> [Required work] In the listing below, locate the lines that hold the string "positions". Copy those lines.
── Dataset records ──
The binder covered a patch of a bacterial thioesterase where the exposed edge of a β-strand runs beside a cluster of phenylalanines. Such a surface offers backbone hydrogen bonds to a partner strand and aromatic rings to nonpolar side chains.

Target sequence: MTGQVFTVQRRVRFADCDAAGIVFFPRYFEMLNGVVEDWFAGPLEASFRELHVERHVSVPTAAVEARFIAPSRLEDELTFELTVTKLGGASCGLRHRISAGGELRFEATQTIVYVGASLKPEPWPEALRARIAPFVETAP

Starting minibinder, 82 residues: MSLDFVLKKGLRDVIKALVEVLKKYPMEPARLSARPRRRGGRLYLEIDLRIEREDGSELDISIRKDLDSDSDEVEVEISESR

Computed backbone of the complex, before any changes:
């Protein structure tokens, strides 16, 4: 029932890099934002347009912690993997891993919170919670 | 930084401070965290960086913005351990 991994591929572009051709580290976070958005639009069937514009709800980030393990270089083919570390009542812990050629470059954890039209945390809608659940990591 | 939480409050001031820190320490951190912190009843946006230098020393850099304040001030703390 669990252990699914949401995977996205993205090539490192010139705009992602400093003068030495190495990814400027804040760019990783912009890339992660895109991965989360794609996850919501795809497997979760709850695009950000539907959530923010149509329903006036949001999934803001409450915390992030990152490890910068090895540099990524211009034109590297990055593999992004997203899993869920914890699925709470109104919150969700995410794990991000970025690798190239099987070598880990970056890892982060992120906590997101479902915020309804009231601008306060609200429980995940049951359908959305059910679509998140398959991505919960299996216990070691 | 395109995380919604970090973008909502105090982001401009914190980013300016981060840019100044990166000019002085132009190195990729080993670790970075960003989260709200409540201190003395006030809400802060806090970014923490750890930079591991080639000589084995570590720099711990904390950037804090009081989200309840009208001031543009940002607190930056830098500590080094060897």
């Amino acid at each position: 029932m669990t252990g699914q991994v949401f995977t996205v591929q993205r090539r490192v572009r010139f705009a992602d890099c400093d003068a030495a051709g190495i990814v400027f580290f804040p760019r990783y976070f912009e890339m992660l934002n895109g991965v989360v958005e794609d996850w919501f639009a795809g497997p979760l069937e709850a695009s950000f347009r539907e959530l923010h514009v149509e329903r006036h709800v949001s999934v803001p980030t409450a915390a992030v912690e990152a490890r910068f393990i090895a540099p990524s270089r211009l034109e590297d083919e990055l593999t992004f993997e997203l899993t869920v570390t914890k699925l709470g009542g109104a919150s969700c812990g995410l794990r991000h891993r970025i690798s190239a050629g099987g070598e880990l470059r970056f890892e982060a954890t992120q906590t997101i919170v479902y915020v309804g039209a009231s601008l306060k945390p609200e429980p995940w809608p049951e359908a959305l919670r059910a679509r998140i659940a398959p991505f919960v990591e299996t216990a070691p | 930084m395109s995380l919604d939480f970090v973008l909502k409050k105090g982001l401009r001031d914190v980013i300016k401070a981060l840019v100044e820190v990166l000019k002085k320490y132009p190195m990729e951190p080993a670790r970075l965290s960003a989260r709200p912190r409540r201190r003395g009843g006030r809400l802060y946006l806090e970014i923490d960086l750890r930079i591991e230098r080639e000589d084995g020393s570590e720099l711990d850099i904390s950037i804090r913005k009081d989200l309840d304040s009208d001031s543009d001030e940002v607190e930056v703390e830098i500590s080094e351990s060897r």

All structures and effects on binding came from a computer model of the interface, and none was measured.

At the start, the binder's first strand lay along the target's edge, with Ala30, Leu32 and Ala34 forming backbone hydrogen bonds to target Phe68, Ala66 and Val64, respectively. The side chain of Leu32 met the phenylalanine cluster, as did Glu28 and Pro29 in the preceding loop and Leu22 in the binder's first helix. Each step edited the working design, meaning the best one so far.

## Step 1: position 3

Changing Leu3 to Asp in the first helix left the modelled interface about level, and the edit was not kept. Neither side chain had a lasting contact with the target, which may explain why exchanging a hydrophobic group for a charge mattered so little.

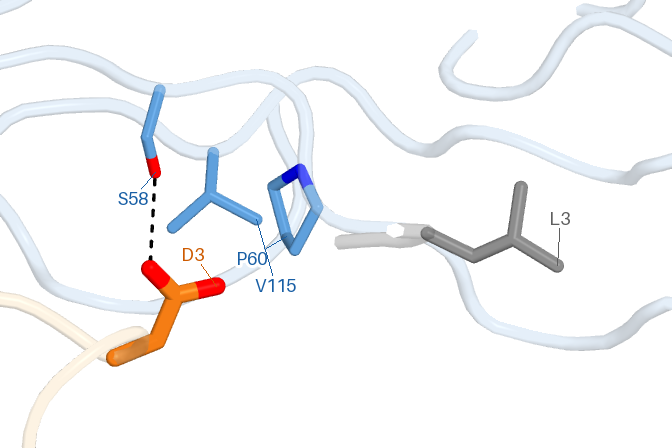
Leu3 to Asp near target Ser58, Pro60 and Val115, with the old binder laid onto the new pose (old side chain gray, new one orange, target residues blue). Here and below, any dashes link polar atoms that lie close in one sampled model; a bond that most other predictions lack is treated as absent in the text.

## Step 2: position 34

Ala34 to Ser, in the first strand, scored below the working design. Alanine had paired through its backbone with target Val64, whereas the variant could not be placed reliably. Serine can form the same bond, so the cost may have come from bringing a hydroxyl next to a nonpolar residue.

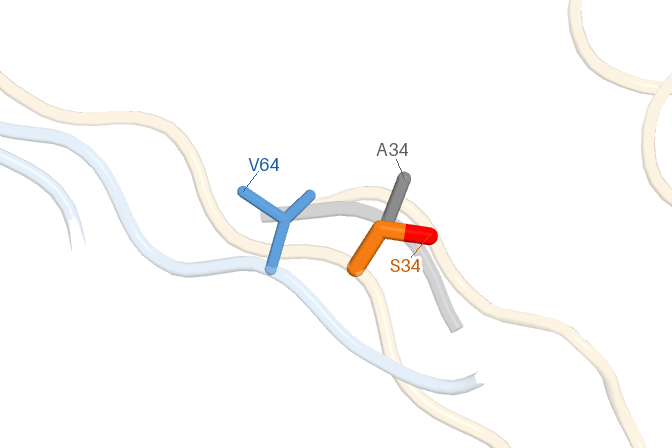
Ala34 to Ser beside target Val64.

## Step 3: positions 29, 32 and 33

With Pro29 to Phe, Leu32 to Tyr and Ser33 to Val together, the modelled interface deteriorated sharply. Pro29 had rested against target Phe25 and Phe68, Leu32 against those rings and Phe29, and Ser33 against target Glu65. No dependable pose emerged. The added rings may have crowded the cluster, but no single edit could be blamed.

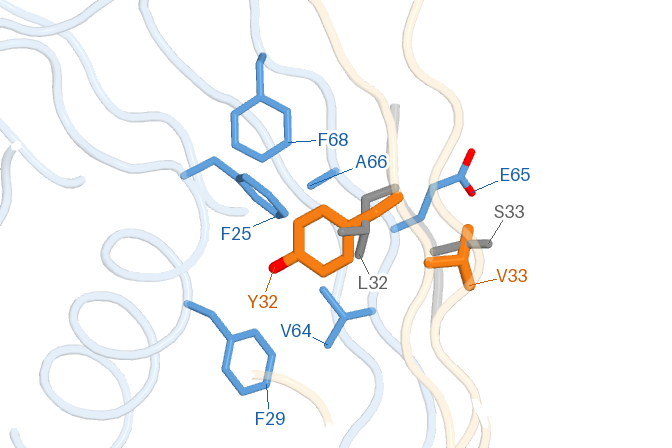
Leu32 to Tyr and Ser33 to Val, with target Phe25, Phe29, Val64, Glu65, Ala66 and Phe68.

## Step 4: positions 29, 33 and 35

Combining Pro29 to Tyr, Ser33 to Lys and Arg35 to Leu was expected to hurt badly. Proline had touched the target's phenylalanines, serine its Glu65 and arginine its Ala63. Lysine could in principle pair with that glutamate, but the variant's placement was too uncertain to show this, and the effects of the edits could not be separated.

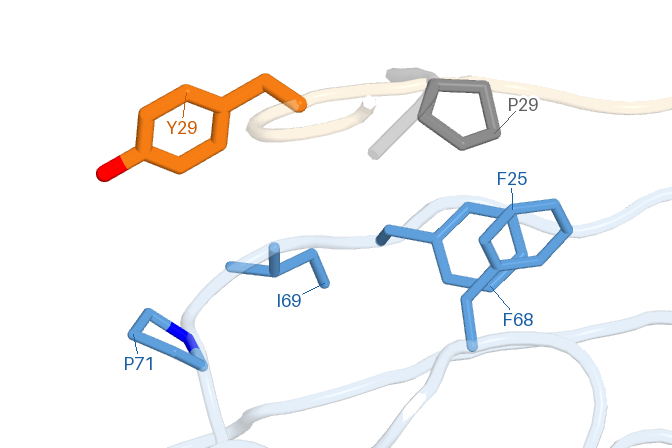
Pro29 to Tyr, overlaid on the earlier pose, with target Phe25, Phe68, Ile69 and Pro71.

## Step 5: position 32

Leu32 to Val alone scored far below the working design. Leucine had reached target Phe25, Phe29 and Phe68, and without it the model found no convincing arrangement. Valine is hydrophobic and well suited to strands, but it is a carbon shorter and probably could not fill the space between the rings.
───
> [Response area]
## Step 3: positions 29, 32 and 33
## Step 4: positions 29, 33 and 35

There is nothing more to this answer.